* To do *
Within the records below, find the line containing "R34E near target Asp33 and Leu58.". Reproduce it and each line after it exactly, and nothing else.

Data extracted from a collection
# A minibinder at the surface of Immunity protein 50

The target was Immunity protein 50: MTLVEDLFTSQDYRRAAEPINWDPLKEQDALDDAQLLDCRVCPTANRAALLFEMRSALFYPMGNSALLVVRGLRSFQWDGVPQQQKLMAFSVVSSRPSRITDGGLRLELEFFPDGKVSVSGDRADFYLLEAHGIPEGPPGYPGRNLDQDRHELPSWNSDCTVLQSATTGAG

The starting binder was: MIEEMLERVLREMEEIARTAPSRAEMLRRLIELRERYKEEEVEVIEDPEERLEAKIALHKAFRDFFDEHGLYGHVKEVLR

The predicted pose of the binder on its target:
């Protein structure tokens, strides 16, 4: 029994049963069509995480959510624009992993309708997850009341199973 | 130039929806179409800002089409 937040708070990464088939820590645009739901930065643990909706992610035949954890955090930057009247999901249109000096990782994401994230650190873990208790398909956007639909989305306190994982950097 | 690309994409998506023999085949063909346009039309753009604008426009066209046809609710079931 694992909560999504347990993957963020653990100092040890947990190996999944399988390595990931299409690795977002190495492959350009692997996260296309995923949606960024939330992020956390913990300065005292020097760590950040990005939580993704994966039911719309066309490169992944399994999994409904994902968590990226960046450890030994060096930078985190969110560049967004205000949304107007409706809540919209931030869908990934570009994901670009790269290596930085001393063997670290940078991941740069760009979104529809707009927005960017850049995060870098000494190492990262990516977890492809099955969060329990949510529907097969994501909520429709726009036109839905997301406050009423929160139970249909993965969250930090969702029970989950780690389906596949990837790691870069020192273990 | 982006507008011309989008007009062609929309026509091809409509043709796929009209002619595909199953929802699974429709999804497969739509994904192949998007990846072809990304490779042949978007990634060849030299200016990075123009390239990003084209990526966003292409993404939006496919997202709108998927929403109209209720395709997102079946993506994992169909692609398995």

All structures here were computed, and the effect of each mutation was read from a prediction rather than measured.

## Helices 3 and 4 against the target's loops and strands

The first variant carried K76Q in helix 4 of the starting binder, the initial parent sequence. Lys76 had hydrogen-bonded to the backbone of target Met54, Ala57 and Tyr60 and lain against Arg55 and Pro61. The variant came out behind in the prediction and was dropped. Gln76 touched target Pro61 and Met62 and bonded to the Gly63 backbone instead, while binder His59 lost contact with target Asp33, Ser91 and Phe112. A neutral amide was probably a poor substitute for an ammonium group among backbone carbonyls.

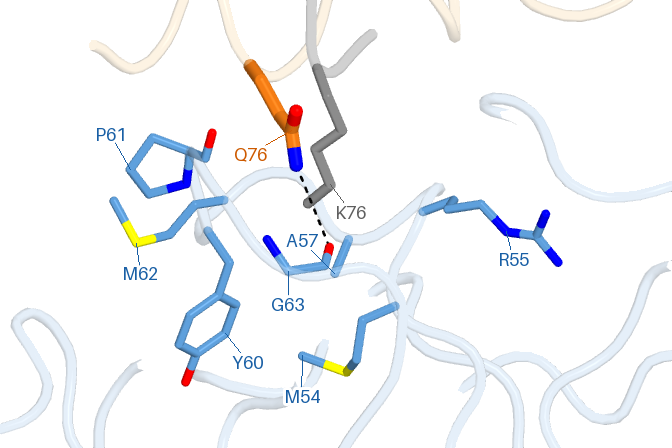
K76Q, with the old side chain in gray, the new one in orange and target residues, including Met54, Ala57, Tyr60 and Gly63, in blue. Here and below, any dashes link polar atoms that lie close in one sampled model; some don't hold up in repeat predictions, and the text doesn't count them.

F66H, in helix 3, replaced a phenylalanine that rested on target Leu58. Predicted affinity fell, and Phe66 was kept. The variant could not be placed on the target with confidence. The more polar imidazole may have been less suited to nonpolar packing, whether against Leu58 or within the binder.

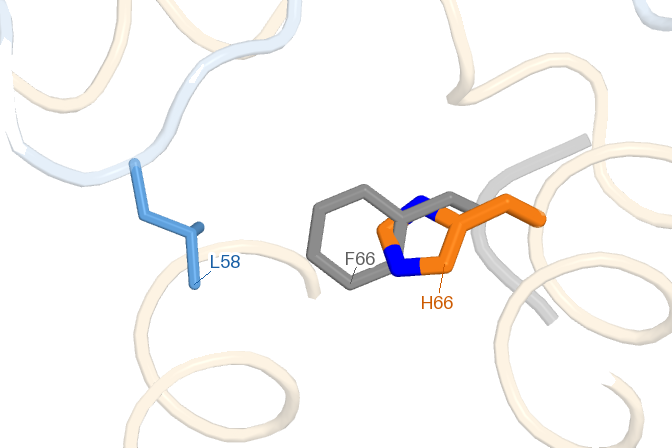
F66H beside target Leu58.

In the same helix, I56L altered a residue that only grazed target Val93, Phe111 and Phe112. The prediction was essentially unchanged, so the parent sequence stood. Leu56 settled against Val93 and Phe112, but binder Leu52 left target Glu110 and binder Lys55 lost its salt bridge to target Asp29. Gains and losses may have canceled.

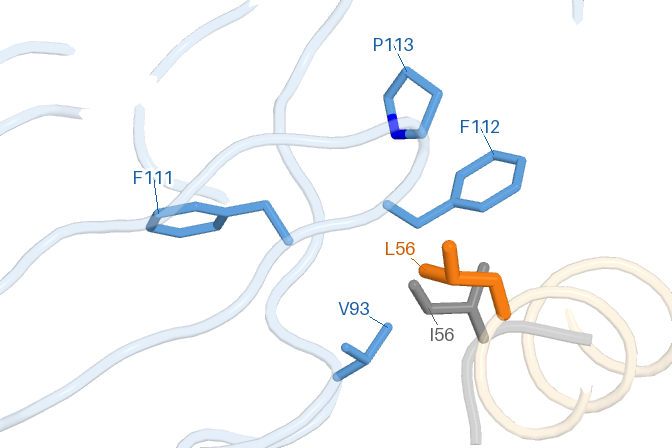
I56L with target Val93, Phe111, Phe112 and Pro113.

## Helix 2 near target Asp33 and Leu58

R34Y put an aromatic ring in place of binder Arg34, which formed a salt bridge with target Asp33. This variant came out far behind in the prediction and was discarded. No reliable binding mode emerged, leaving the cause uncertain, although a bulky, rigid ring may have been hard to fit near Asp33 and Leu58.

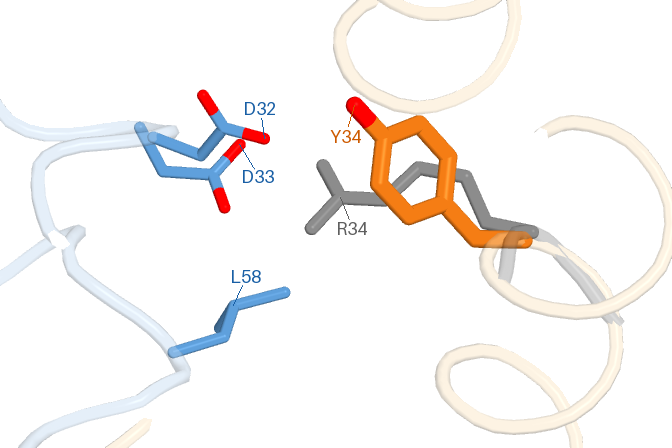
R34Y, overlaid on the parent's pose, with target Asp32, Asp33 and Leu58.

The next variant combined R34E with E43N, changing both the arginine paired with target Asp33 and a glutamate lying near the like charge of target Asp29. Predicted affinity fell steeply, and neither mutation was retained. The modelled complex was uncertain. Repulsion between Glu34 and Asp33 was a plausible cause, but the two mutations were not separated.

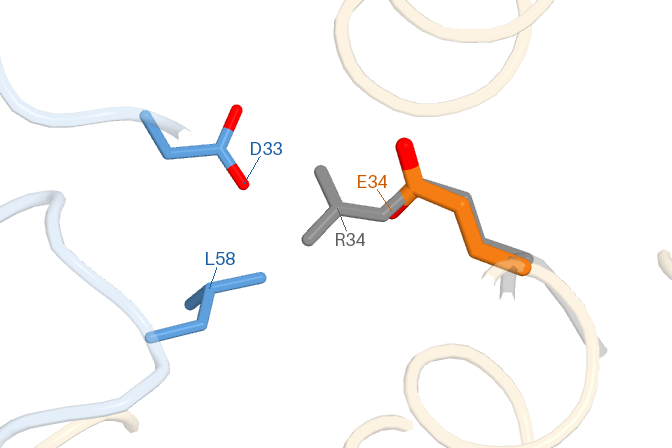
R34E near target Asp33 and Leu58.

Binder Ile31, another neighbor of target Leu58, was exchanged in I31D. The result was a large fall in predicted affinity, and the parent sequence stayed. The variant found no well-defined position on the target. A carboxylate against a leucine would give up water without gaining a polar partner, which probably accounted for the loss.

* Solution to the problem *
R34E near target Asp33 and Leu58.

Binder Ile31, another neighbor of target Leu58, was exchanged in I31D. The result was a large fall in predicted affinity, and the parent sequence stayed. The variant found no well-defined position on the target. A carboxylate against a leucine would give up water without gaining a polar partner, which probably accounted for the loss.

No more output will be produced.